**Required action:**
Retype each entry exactly. Skip any pictures.

**Collection entries:**
----------------------------------------

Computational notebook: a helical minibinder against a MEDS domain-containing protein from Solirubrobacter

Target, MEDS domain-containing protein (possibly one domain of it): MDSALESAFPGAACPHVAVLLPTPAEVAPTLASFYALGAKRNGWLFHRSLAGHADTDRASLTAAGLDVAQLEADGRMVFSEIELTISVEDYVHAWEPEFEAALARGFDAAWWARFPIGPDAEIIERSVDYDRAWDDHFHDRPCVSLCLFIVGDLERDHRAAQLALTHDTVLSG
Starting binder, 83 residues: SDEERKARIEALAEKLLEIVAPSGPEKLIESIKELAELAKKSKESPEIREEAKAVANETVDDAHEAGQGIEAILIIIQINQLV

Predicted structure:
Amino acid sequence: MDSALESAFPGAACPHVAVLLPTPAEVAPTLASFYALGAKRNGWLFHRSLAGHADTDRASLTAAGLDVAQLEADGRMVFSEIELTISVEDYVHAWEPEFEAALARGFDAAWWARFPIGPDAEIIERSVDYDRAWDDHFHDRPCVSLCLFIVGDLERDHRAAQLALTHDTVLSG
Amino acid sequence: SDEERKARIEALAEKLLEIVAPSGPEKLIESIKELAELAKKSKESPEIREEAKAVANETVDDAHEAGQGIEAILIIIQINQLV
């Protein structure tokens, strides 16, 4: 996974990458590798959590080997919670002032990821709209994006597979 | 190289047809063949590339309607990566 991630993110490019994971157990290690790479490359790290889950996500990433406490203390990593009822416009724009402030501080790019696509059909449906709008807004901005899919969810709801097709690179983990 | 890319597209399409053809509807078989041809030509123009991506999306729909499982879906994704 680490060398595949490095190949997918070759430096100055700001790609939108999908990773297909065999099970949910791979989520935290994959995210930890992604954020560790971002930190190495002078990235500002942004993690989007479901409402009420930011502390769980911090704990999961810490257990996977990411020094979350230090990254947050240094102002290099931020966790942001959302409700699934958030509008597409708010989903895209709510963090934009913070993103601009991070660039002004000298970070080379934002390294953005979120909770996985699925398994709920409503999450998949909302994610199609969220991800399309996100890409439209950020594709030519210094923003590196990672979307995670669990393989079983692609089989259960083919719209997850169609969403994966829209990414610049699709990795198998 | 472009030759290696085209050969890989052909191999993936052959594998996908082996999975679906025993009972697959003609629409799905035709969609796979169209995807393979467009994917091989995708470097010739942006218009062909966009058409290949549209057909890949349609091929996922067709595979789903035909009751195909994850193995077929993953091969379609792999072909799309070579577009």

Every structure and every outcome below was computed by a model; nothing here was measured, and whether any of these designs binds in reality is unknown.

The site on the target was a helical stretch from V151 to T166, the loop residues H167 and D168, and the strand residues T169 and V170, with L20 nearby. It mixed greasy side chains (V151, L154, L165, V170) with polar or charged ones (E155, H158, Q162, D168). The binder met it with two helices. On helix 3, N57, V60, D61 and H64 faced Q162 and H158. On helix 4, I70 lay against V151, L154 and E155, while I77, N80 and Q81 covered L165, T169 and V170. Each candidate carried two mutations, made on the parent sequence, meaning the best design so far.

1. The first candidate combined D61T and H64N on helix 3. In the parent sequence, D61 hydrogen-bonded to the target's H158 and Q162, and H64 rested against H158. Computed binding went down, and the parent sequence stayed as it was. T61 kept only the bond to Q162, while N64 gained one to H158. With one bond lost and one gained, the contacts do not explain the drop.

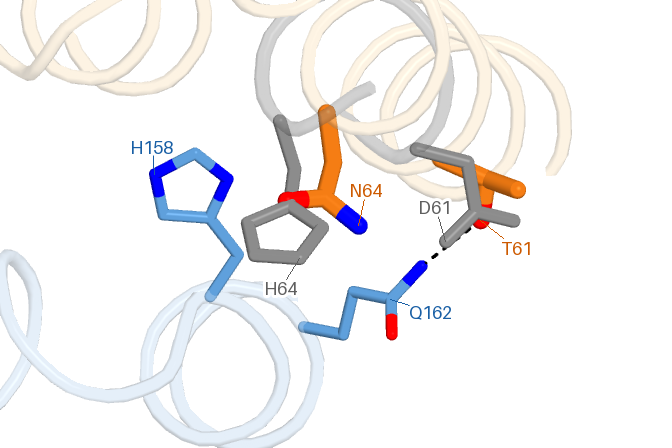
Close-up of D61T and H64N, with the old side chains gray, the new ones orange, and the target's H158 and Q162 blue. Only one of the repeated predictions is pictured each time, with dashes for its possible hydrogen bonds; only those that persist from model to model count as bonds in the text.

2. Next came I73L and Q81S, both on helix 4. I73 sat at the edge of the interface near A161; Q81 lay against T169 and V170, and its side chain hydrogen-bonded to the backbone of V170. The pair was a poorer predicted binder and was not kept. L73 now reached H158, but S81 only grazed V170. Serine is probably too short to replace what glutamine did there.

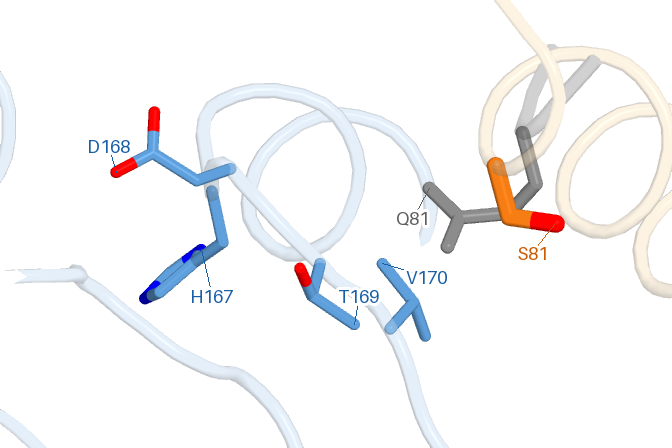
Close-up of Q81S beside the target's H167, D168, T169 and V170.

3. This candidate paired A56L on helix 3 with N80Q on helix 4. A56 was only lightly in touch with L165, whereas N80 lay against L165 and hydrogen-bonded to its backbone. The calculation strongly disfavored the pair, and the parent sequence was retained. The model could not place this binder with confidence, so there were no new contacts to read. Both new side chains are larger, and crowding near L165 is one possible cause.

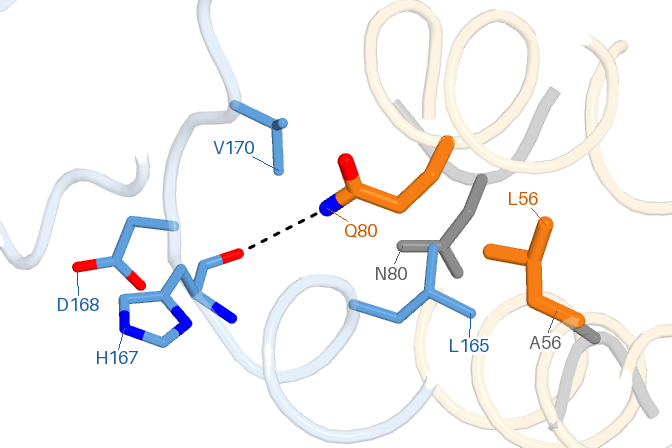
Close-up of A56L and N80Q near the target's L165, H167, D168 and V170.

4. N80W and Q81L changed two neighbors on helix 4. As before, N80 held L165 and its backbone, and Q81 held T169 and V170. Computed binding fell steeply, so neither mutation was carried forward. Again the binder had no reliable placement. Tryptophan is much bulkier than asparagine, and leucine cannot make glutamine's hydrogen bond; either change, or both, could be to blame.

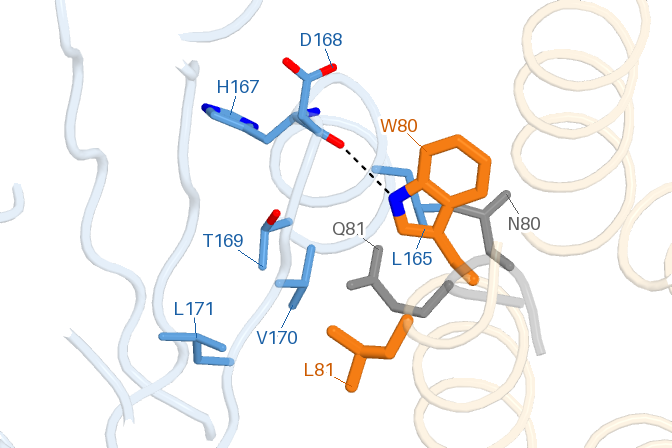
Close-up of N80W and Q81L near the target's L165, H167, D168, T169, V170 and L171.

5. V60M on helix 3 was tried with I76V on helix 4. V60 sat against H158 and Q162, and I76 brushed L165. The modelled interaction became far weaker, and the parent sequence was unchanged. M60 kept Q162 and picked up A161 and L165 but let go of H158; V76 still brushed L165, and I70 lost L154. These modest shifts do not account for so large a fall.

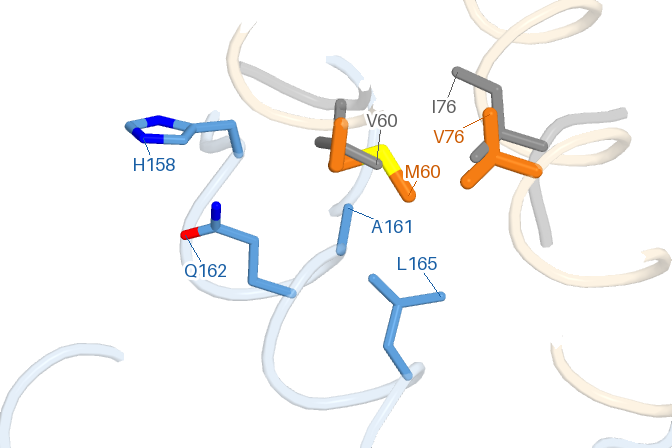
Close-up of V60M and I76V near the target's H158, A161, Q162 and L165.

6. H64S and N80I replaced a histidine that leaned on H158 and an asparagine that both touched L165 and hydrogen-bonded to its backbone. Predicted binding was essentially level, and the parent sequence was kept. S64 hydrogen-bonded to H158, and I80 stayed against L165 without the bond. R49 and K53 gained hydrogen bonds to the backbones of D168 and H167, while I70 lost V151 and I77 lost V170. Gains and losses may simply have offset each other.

----------------------------------------

**Solution to the problem:**
Computational notebook: a helical minibinder against a MEDS domain-containing protein from Solirubrobacter

Target, MEDS domain-containing protein (possibly one domain of it): MDSALESAFPGAACPHVAVLLPTPAEVAPTLASFYALGAKRNGWLFHRSLAGHADTDRASLTAAGLDVAQLEADGRMVFSEIELTISVEDYVHAWEPEFEAALARGFDAAWWARFPIGPDAEIIERSVDYDRAWDDHFHDRPCVSLCLFIVGDLERDHRAAQLALTHDTVLSG
Starting binder, 83 residues: SDEERKARIEALAEKLLEIVAPSGPEKLIESIKELAELAKKSKESPEIREEAKAVANETVDDAHEAGQGIEAILIIIQINQLV

Predicted structure:
Amino acid sequence: MDSALESAFPGAACPHVAVLLPTPAEVAPTLASFYALGAKRNGWLFHRSLAGHADTDRASLTAAGLDVAQLEADGRMVFSEIELTISVEDYVHAWEPEFEAALARGFDAAWWARFPIGPDAEIIERSVDYDRAWDDHFHDRPCVSLCLFIVGDLERDHRAAQLALTHDTVLSG
Amino acid sequence: SDEERKARIEALAEKLLEIVAPSGPEKLIESIKELAELAKKSKESPEIREEAKAVANETVDDAHEAGQGIEAILIIIQINQLV
């Protein structure tokens, strides 16, 4: 996974990458590798959590080997919670002032990821709209994006597979 | 190289047809063949590339309607990566 991630993110490019994971157990290690790479490359790290889950996500990433406490203390990593009822416009724009402030501080790019696509059909449906709008807004901005899919969810709801097709690179983990 | 890319597209399409053809509807078989041809030509123009991506999306729909499982879906994704 680490060398595949490095190949997918070759430096100055700001790609939108999908990773297909065999099970949910791979989520935290994959995210930890992604954020560790971002930190190495002078990235500002942004993690989007479901409402009420930011502390769980911090704990999961810490257990996977990411020094979350230090990254947050240094102002290099931020966790942001959302409700699934958030509008597409708010989903895209709510963090934009913070993103601009991070660039002004000298970070080379934002390294953005979120909770996985699925398994709920409503999450998949909302994610199609969220991800399309996100890409439209950020594709030519210094923003590196990672979307995670669990393989079983692609089989259960083919719209997850169609969403994966829209990414610049699709990795198998 | 472009030759290696085209050969890989052909191999993936052959594998996908082996999975679906025993009972697959003609629409799905035709969609796979169209995807393979467009994917091989995708470097010739942006218009062909966009058409290949549209057909890949349609091929996922067709595979789903035909009751195909994850193995077929993953091969379609792999072909799309070579577009």

Every structure and every outcome below was computed by a model; nothing here was measured, and whether any of these designs binds in reality is unknown.

The site on the target was a helical stretch from V151 to T166, the loop residues H167 and D168, and the strand residues T169 and V170, with L20 nearby. It mixed greasy side chains (V151, L154, L165, V170) with polar or charged ones (E155, H158, Q162, D168). The binder met it with two helices. On helix 3, N57, V60, D61 and H64 faced Q162 and H158. On helix 4, I70 lay against V151, L154 and E155, while I77, N80 and Q81 covered L165, T169 and V170. Each candidate carried two mutations, made on the parent sequence, meaning the best design so far.

1. The first candidate combined D61T and H64N on helix 3. In the parent sequence, D61 hydrogen-bonded to the target's H158 and Q162, and H64 rested against H158. Computed binding went down, and the parent sequence stayed as it was. T61 kept only the bond to Q162, while N64 gained one to H158. With one bond lost and one gained, the contacts do not explain the drop.

Close-up of D61T and H64N, with the old side chains gray, the new ones orange, and the target's H158 and Q162 blue. Only one of the repeated predictions is pictured each time, with dashes for its possible hydrogen bonds; only those that persist from model to model count as bonds in the text.

2. Next came I73L and Q81S, both on helix 4. I73 sat at the edge of the interface near A161; Q81 lay against T169 and V170, and its side chain hydrogen-bonded to the backbone of V170. The pair was a poorer predicted binder and was not kept. L73 now reached H158, but S81 only grazed V170. Serine is probably too short to replace what glutamine did there.

Close-up of Q81S beside the target's H167, D168, T169 and V170.

3. This candidate paired A56L on helix 3 with N80Q on helix 4. A56 was only lightly in touch with L165, whereas N80 lay against L165 and hydrogen-bonded to its backbone. The calculation strongly disfavored the pair, and the parent sequence was retained. The model could not place this binder with confidence, so there were no new contacts to read. Both new side chains are larger, and crowding near L165 is one possible cause.

Close-up of A56L and N80Q near the target's L165, H167, D168 and V170.

4. N80W and Q81L changed two neighbors on helix 4. As before, N80 held L165 and its backbone, and Q81 held T169 and V170. Computed binding fell steeply, so neither mutation was carried forward. Again the binder had no reliable placement. Tryptophan is much bulkier than asparagine, and leucine cannot make glutamine's hydrogen bond; either change, or both, could be to blame.

Close-up of N80W and Q81L near the target's L165, H167, D168, T169, V170 and L171.

5. V60M on helix 3 was tried with I76V on helix 4. V60 sat against H158 and Q162, and I76 brushed L165. The modelled interaction became far weaker, and the parent sequence was unchanged. M60 kept Q162 and picked up A161 and L165 but let go of H158; V76 still brushed L165, and I70 lost L154. These modest shifts do not account for so large a fall.

Close-up of V60M and I76V near the target's H158, A161, Q162 and L165.

6. H64S and N80I replaced a histidine that leaned on H158 and an asparagine that both touched L165 and hydrogen-bonded to its backbone. Predicted binding was essentially level, and the parent sequence was kept. S64 hydrogen-bonded to H158, and I80 stayed against L165 without the bond. R49 and K53 gained hydrogen bonds to the backbones of D168 and H167, while I70 lost V151 and I77 lost V170. Gains and losses may simply have offset each other.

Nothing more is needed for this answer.